Information given:
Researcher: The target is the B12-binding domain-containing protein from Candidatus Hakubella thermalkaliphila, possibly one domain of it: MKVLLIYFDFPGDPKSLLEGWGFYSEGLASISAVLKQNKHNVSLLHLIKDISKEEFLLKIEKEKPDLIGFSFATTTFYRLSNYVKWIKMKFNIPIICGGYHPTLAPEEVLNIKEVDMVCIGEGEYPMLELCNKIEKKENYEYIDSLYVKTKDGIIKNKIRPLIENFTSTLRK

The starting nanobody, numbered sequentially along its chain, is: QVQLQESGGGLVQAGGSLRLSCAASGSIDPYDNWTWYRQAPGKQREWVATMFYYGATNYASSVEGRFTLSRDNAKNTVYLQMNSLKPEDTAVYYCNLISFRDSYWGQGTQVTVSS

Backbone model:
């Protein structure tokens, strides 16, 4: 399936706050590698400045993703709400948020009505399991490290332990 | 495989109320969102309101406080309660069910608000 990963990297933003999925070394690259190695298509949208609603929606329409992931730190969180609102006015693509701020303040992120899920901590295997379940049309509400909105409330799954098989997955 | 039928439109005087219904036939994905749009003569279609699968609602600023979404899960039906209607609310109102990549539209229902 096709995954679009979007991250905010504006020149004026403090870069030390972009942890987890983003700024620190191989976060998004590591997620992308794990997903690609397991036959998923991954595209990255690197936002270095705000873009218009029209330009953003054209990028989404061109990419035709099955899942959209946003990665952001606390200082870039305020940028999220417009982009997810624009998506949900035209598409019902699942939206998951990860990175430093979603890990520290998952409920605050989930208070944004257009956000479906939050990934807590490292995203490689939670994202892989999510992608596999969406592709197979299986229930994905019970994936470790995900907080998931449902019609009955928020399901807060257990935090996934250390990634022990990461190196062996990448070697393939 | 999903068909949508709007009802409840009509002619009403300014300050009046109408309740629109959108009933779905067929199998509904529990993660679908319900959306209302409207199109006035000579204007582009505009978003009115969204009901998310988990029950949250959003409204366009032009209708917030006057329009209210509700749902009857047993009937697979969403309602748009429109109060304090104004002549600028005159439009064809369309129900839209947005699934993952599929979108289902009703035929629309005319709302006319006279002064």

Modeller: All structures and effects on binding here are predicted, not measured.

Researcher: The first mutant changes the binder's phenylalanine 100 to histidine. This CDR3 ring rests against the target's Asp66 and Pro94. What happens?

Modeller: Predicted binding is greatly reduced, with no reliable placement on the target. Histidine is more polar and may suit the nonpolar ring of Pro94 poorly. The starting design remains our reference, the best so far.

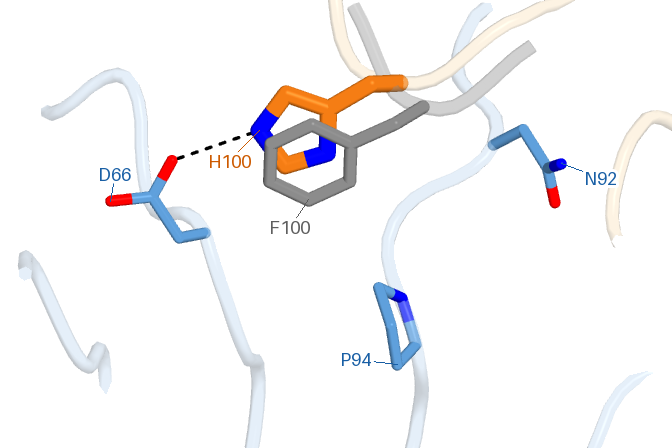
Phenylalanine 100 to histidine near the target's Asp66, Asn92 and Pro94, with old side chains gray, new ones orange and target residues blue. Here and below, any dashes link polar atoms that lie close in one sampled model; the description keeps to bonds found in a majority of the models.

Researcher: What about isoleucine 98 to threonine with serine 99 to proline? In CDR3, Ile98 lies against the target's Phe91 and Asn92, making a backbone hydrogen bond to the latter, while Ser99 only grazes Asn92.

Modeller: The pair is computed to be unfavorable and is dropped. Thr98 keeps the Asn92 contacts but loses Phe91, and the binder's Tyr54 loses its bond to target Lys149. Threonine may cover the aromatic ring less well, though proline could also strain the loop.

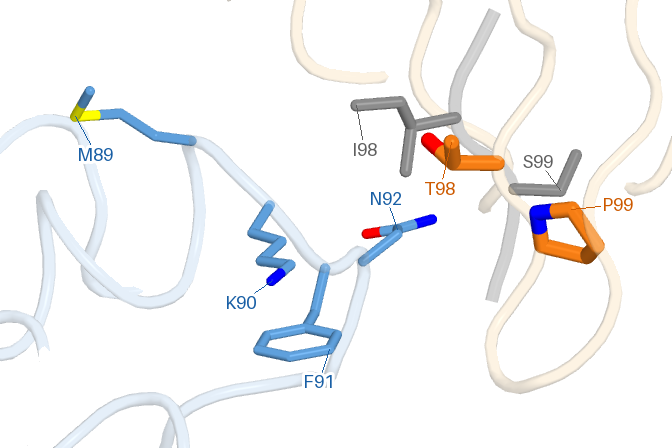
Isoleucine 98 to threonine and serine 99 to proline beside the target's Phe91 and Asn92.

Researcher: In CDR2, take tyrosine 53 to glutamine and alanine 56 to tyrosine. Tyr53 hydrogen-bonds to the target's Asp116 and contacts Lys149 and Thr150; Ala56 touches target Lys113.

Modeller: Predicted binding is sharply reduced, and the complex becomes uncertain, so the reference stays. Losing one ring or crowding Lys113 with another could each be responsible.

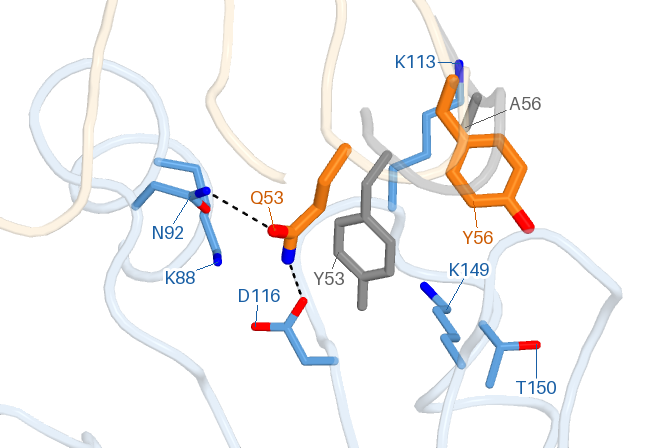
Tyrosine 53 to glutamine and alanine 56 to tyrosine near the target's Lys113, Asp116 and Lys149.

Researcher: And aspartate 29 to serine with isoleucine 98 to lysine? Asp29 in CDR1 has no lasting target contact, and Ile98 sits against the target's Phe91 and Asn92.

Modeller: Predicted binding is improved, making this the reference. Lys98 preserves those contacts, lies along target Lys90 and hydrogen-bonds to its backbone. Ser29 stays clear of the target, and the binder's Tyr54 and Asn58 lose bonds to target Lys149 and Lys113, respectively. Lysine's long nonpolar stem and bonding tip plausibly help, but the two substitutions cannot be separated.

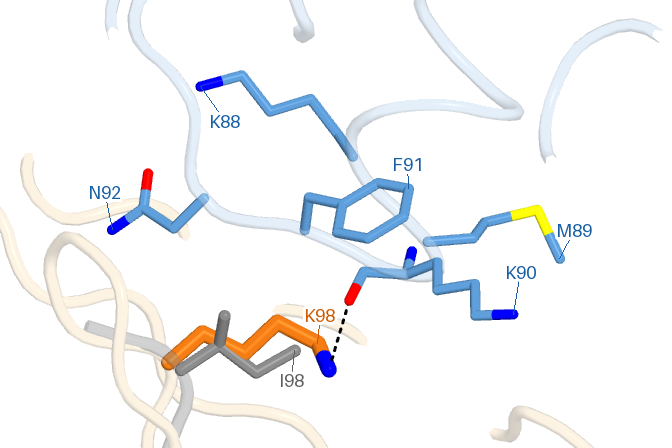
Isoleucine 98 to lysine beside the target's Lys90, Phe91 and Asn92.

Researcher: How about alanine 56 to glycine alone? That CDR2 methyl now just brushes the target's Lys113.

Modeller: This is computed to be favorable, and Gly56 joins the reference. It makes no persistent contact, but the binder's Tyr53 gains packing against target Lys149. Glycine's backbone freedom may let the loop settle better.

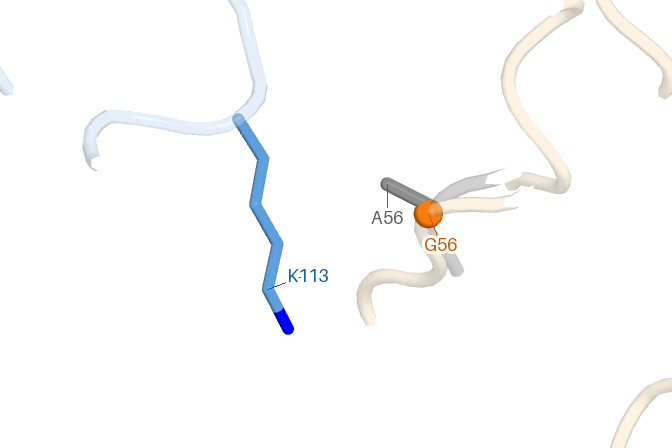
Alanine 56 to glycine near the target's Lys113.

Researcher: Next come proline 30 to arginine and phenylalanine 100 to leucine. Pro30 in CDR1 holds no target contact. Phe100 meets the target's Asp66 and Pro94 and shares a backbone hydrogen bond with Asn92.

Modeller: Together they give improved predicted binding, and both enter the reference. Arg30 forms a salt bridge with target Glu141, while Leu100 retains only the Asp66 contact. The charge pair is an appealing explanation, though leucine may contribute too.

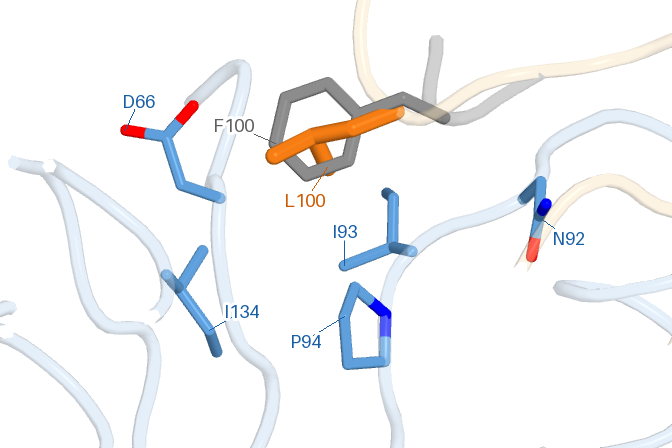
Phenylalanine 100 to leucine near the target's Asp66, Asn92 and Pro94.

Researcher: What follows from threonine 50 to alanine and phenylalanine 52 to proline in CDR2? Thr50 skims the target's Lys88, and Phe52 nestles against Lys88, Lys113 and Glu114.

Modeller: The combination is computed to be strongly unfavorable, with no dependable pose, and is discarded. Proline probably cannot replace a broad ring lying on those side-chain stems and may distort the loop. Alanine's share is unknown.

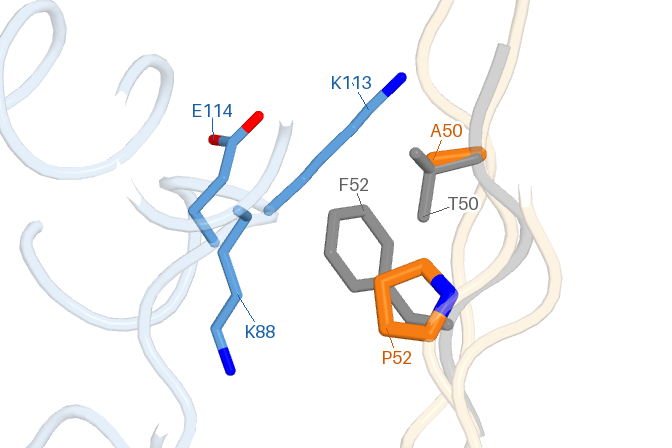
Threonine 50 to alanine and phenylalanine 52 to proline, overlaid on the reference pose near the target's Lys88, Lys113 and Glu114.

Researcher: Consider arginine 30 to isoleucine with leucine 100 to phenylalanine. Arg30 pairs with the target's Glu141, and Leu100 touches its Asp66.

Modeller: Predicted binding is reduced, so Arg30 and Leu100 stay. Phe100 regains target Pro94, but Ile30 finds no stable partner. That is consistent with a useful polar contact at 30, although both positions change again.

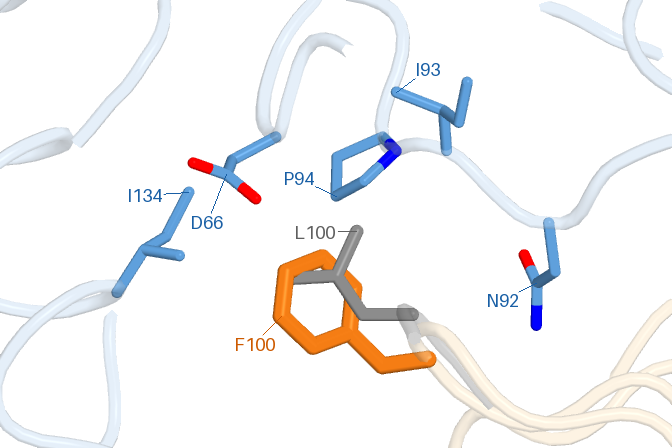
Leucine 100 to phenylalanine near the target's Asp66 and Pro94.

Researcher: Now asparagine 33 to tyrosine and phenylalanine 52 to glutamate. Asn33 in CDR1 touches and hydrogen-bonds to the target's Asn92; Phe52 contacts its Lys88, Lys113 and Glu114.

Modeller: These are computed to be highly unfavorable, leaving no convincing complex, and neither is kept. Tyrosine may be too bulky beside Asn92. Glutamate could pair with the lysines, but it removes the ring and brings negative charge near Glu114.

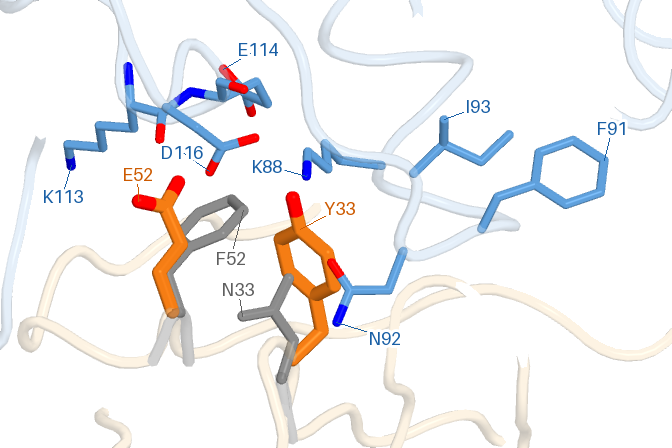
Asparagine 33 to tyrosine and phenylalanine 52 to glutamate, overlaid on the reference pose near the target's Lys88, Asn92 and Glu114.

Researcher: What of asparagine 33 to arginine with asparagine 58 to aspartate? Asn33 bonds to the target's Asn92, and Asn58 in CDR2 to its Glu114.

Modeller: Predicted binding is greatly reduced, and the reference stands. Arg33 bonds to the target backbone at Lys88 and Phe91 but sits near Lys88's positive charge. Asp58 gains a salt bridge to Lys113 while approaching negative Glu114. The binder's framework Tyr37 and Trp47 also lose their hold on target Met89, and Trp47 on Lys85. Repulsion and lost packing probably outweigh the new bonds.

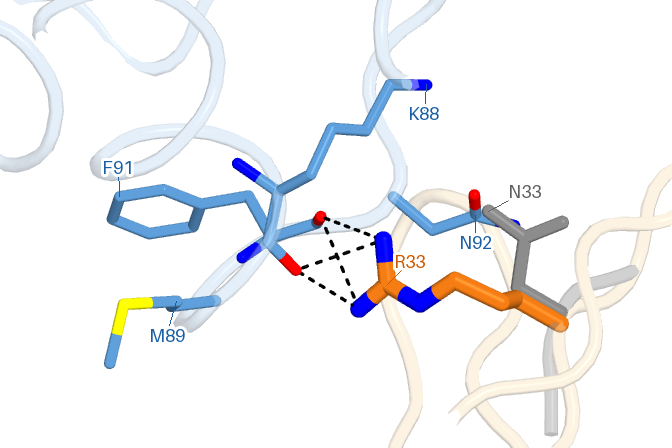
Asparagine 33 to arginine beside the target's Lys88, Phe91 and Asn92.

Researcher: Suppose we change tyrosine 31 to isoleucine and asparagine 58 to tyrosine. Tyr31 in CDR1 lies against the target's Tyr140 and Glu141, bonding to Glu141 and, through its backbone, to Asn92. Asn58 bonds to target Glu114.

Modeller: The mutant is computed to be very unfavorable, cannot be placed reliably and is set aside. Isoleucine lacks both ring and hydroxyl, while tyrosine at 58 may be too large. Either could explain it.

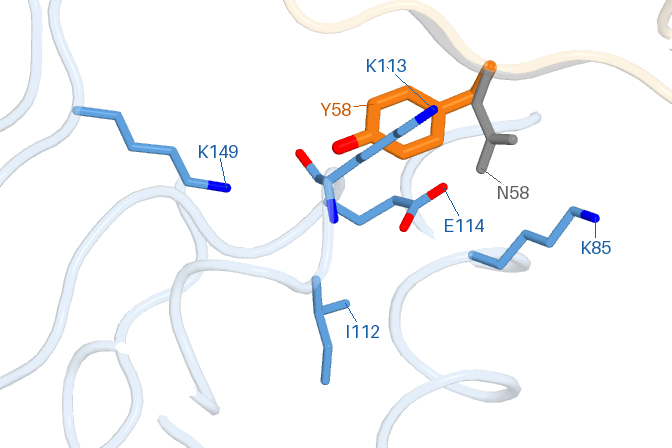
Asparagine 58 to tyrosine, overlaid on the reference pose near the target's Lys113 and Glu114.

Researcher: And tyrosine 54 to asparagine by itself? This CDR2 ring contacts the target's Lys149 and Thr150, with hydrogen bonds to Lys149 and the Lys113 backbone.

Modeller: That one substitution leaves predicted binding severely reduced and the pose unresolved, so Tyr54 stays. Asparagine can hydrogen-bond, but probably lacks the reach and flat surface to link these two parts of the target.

==

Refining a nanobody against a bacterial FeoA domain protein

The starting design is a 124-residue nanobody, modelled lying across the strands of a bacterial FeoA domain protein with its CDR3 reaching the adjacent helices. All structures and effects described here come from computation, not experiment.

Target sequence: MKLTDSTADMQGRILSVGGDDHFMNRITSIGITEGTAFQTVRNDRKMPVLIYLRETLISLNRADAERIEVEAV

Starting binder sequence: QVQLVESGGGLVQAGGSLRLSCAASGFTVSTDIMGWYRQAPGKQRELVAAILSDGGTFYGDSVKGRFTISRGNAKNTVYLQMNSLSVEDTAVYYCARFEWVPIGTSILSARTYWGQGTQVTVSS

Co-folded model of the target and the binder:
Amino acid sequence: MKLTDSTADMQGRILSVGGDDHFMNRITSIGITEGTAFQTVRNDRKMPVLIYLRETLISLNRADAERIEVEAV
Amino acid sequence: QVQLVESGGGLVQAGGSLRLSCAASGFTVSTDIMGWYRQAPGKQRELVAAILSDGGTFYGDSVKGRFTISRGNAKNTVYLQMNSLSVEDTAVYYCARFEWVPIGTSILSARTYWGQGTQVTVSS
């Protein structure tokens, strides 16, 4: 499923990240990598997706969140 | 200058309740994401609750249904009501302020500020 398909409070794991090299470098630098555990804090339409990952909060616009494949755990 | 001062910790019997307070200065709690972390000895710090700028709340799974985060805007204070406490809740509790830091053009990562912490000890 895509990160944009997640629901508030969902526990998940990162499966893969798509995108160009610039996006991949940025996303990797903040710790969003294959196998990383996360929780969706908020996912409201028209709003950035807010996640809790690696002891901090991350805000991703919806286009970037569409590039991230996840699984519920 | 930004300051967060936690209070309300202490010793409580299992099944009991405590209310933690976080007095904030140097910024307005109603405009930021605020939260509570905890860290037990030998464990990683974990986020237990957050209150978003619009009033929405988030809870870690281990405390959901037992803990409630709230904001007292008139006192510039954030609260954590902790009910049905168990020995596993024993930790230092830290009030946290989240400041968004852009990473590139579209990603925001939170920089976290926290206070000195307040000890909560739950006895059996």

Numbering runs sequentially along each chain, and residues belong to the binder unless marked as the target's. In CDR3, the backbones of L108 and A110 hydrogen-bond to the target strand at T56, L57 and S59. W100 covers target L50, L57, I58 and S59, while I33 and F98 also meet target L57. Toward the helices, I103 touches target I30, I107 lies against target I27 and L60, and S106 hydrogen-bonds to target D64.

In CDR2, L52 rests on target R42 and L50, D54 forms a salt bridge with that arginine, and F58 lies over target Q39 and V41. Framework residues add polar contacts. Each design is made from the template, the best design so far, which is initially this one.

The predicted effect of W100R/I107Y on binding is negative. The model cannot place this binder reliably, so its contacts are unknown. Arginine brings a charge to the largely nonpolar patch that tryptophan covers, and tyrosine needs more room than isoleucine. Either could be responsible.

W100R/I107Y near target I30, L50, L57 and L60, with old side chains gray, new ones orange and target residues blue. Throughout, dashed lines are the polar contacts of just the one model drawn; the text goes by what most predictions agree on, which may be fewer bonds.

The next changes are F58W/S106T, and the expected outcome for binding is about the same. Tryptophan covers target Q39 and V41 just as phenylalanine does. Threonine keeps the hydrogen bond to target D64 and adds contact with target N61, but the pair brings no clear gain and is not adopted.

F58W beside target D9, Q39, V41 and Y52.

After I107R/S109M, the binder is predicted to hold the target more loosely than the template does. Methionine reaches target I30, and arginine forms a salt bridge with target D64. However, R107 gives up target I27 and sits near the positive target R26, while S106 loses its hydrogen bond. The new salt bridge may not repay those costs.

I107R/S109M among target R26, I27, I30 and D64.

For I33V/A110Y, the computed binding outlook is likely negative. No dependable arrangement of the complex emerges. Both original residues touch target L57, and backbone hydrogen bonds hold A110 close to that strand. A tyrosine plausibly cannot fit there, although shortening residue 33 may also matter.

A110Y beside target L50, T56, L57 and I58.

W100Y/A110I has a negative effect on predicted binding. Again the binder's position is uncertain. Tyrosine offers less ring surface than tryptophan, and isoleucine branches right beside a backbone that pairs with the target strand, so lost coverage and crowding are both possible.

Work to be completed: Give back, exactly and without pictures, the stretch of the records above from the line containing "Researcher: What of" through the line containing "Modeller: That one", with both end lines included.

Written response:
Researcher: What of asparagine 33 to arginine with asparagine 58 to aspartate? Asn33 bonds to the target's Asn92, and Asn58 in CDR2 to its Glu114.

Modeller: Predicted binding is greatly reduced, and the reference stands. Arg33 bonds to the target backbone at Lys88 and Phe91 but sits near Lys88's positive charge. Asp58 gains a salt bridge to Lys113 while approaching negative Glu114. The binder's framework Tyr37 and Trp47 also lose their hold on target Met89, and Trp47 on Lys85. Repulsion and lost packing probably outweigh the new bonds.

Asparagine 33 to arginine beside the target's Lys88, Phe91 and Asn92.

Researcher: Suppose we change tyrosine 31 to isoleucine and asparagine 58 to tyrosine. Tyr31 in CDR1 lies against the target's Tyr140 and Glu141, bonding to Glu141 and, through its backbone, to Asn92. Asn58 bonds to target Glu114.

Modeller: The mutant is computed to be very unfavorable, cannot be placed reliably and is set aside. Isoleucine lacks both ring and hydroxyl, while tyrosine at 58 may be too large. Either could explain it.

Asparagine 58 to tyrosine, overlaid on the reference pose near the target's Lys113 and Glu114.

Researcher: And tyrosine 54 to asparagine by itself? This CDR2 ring contacts the target's Lys149 and Thr150, with hydrogen bonds to Lys149 and the Lys113 backbone.

Modeller: That one substitution leaves predicted binding severely reduced and the pose unresolved, so Tyr54 stays. Asparagine can hydrogen-bond, but probably lacks the reach and flat surface to link these two parts of the target.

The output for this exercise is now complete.